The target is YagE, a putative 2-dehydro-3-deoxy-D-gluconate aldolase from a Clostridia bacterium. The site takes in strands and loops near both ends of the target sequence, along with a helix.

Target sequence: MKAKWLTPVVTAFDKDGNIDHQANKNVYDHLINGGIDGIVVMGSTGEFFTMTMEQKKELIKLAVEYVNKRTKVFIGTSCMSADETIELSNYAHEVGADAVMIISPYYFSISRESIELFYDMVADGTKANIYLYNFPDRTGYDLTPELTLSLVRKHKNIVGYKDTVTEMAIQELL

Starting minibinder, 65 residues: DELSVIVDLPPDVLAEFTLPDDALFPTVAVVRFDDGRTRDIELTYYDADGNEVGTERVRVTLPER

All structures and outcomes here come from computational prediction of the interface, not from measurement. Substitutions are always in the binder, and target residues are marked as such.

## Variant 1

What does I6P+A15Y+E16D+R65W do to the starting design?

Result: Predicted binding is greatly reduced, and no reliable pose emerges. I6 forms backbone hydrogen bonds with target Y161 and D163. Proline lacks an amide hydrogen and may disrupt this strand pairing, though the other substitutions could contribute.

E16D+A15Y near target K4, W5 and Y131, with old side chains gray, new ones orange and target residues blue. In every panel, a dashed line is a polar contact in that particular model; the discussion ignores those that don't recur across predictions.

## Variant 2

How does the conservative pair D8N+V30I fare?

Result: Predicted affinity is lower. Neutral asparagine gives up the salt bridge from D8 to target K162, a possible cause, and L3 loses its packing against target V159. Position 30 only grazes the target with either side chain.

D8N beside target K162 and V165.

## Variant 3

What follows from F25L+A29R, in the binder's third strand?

_ _ _

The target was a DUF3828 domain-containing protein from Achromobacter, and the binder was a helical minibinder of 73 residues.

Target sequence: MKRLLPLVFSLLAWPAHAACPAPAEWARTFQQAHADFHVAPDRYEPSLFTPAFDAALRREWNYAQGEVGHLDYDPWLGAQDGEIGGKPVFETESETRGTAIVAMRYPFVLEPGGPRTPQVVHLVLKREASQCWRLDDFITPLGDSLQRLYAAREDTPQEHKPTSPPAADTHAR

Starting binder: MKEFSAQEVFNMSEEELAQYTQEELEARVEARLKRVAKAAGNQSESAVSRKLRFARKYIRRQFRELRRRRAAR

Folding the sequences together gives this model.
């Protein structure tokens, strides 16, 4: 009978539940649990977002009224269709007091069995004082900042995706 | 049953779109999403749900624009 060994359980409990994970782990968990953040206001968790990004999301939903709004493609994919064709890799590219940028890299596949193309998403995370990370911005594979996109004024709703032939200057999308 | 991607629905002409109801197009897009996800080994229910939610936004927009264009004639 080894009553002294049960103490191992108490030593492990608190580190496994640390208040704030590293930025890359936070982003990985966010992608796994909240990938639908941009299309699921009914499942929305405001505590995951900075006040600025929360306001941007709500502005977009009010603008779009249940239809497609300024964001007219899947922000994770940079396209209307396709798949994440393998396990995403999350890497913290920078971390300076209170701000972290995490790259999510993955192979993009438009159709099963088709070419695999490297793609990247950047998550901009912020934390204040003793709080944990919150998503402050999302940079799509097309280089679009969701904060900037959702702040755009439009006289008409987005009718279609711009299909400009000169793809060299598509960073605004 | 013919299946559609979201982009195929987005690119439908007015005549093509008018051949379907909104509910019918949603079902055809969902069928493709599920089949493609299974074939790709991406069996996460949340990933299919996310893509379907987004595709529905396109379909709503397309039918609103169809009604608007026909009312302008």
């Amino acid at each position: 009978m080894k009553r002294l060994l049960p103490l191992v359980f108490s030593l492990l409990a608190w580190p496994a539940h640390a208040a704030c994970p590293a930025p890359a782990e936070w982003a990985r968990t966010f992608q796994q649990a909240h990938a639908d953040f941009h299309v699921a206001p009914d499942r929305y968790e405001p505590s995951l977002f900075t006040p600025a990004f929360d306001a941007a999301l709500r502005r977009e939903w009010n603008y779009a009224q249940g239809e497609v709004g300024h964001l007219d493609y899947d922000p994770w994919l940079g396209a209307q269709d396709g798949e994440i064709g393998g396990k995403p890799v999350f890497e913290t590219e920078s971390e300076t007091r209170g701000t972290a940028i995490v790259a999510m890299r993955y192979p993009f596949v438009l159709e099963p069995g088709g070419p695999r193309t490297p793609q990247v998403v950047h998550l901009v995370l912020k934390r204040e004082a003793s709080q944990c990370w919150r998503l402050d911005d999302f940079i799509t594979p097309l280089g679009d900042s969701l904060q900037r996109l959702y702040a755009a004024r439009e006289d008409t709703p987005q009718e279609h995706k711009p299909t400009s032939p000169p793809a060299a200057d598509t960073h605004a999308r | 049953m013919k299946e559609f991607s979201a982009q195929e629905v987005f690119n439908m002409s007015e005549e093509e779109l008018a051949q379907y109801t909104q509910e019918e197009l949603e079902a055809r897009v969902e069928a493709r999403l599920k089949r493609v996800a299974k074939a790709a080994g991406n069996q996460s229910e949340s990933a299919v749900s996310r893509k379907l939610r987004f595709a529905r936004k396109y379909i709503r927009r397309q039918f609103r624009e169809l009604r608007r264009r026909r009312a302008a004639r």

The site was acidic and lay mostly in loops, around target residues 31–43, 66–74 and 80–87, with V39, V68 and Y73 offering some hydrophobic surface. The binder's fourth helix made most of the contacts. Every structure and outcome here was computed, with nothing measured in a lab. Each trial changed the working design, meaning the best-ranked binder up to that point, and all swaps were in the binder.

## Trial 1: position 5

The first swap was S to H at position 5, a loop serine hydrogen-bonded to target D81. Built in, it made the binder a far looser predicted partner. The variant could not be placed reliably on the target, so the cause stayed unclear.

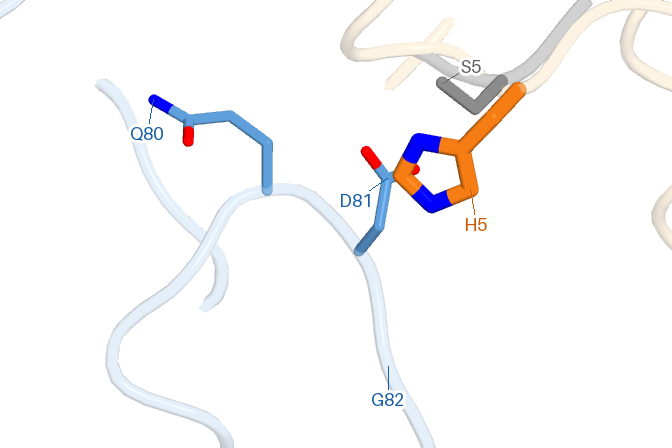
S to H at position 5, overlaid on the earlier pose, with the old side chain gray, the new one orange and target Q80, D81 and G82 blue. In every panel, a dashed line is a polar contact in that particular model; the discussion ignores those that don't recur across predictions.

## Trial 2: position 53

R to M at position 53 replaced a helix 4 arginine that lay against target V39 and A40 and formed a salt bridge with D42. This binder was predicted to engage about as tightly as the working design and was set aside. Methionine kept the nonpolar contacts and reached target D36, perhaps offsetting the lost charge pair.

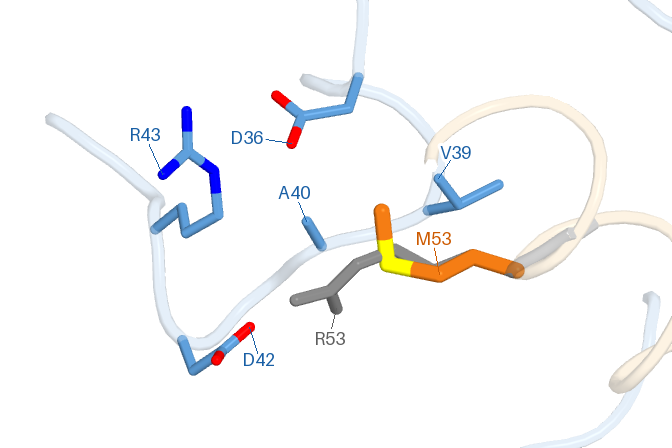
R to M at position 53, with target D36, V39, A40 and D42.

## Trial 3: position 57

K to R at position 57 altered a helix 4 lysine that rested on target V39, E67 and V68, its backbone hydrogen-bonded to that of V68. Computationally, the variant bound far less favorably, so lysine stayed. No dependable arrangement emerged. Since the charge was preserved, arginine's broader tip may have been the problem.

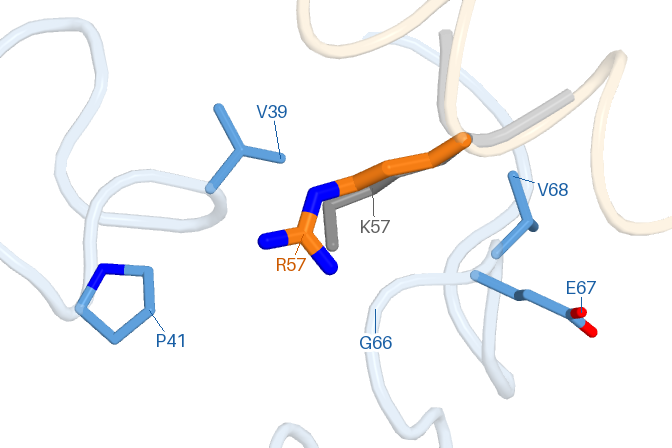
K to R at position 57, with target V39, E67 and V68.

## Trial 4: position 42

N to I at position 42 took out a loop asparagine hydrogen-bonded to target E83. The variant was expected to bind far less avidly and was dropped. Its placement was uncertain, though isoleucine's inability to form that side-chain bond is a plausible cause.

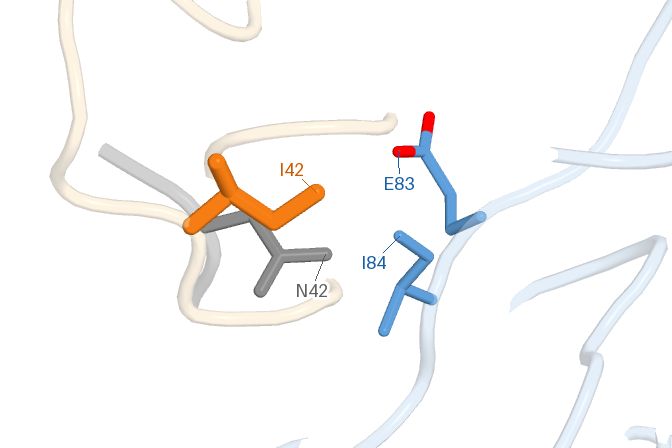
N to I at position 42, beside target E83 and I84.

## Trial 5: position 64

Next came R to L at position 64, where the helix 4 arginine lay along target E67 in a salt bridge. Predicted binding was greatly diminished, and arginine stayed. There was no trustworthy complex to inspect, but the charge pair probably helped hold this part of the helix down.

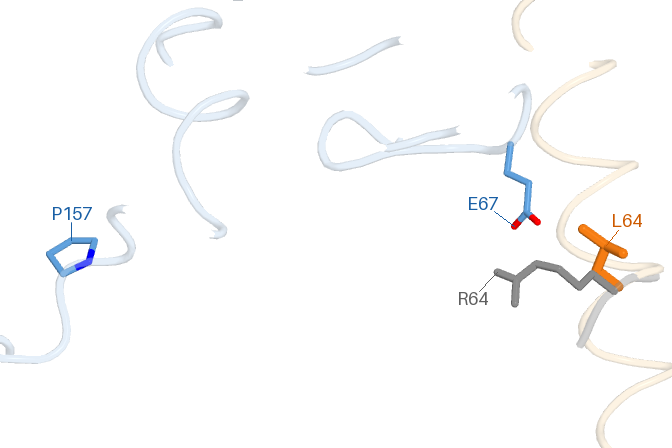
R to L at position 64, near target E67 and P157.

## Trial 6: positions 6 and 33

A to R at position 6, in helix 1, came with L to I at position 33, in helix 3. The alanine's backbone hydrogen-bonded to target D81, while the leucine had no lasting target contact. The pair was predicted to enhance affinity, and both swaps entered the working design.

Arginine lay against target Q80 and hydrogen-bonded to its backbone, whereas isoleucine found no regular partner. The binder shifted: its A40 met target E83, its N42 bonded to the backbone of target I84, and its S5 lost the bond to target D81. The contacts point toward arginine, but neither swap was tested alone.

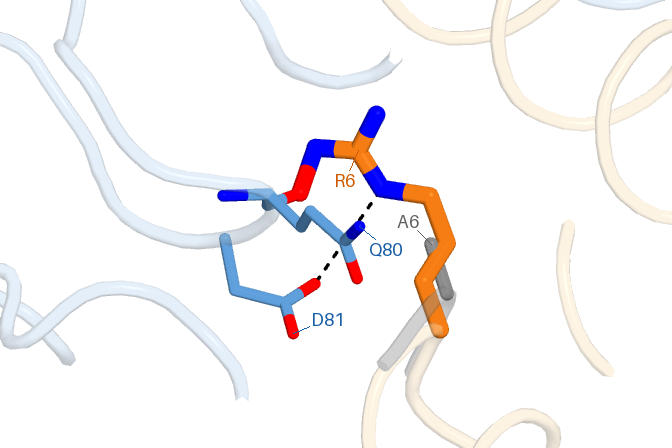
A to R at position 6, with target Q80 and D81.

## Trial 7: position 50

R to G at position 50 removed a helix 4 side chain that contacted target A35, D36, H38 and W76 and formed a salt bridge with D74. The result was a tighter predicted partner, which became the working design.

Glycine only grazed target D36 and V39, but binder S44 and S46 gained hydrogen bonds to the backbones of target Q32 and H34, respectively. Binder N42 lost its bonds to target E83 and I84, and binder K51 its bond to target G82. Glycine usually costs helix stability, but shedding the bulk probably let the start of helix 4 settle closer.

_ _ _

Your task: Please give back exactly the lines of this listing beginning at the line with "The target is" and ending with the line with "## Variant 3", both included, and nothing else.

Finished exercise:
The target is YagE, a putative 2-dehydro-3-deoxy-D-gluconate aldolase from a Clostridia bacterium. The site takes in strands and loops near both ends of the target sequence, along with a helix.

Target sequence: MKAKWLTPVVTAFDKDGNIDHQANKNVYDHLINGGIDGIVVMGSTGEFFTMTMEQKKELIKLAVEYVNKRTKVFIGTSCMSADETIELSNYAHEVGADAVMIISPYYFSISRESIELFYDMVADGTKANIYLYNFPDRTGYDLTPELTLSLVRKHKNIVGYKDTVTEMAIQELL

Starting minibinder, 65 residues: DELSVIVDLPPDVLAEFTLPDDALFPTVAVVRFDDGRTRDIELTYYDADGNEVGTERVRVTLPER

All structures and outcomes here come from computational prediction of the interface, not from measurement. Substitutions are always in the binder, and target residues are marked as such.

## Variant 1

What does I6P+A15Y+E16D+R65W do to the starting design?

Result: Predicted binding is greatly reduced, and no reliable pose emerges. I6 forms backbone hydrogen bonds with target Y161 and D163. Proline lacks an amide hydrogen and may disrupt this strand pairing, though the other substitutions could contribute.

E16D+A15Y near target K4, W5 and Y131, with old side chains gray, new ones orange and target residues blue. In every panel, a dashed line is a polar contact in that particular model; the discussion ignores those that don't recur across predictions.

## Variant 2

How does the conservative pair D8N+V30I fare?

Result: Predicted affinity is lower. Neutral asparagine gives up the salt bridge from D8 to target K162, a possible cause, and L3 loses its packing against target V159. Position 30 only grazes the target with either side chain.

D8N beside target K162 and V165.

## Variant 3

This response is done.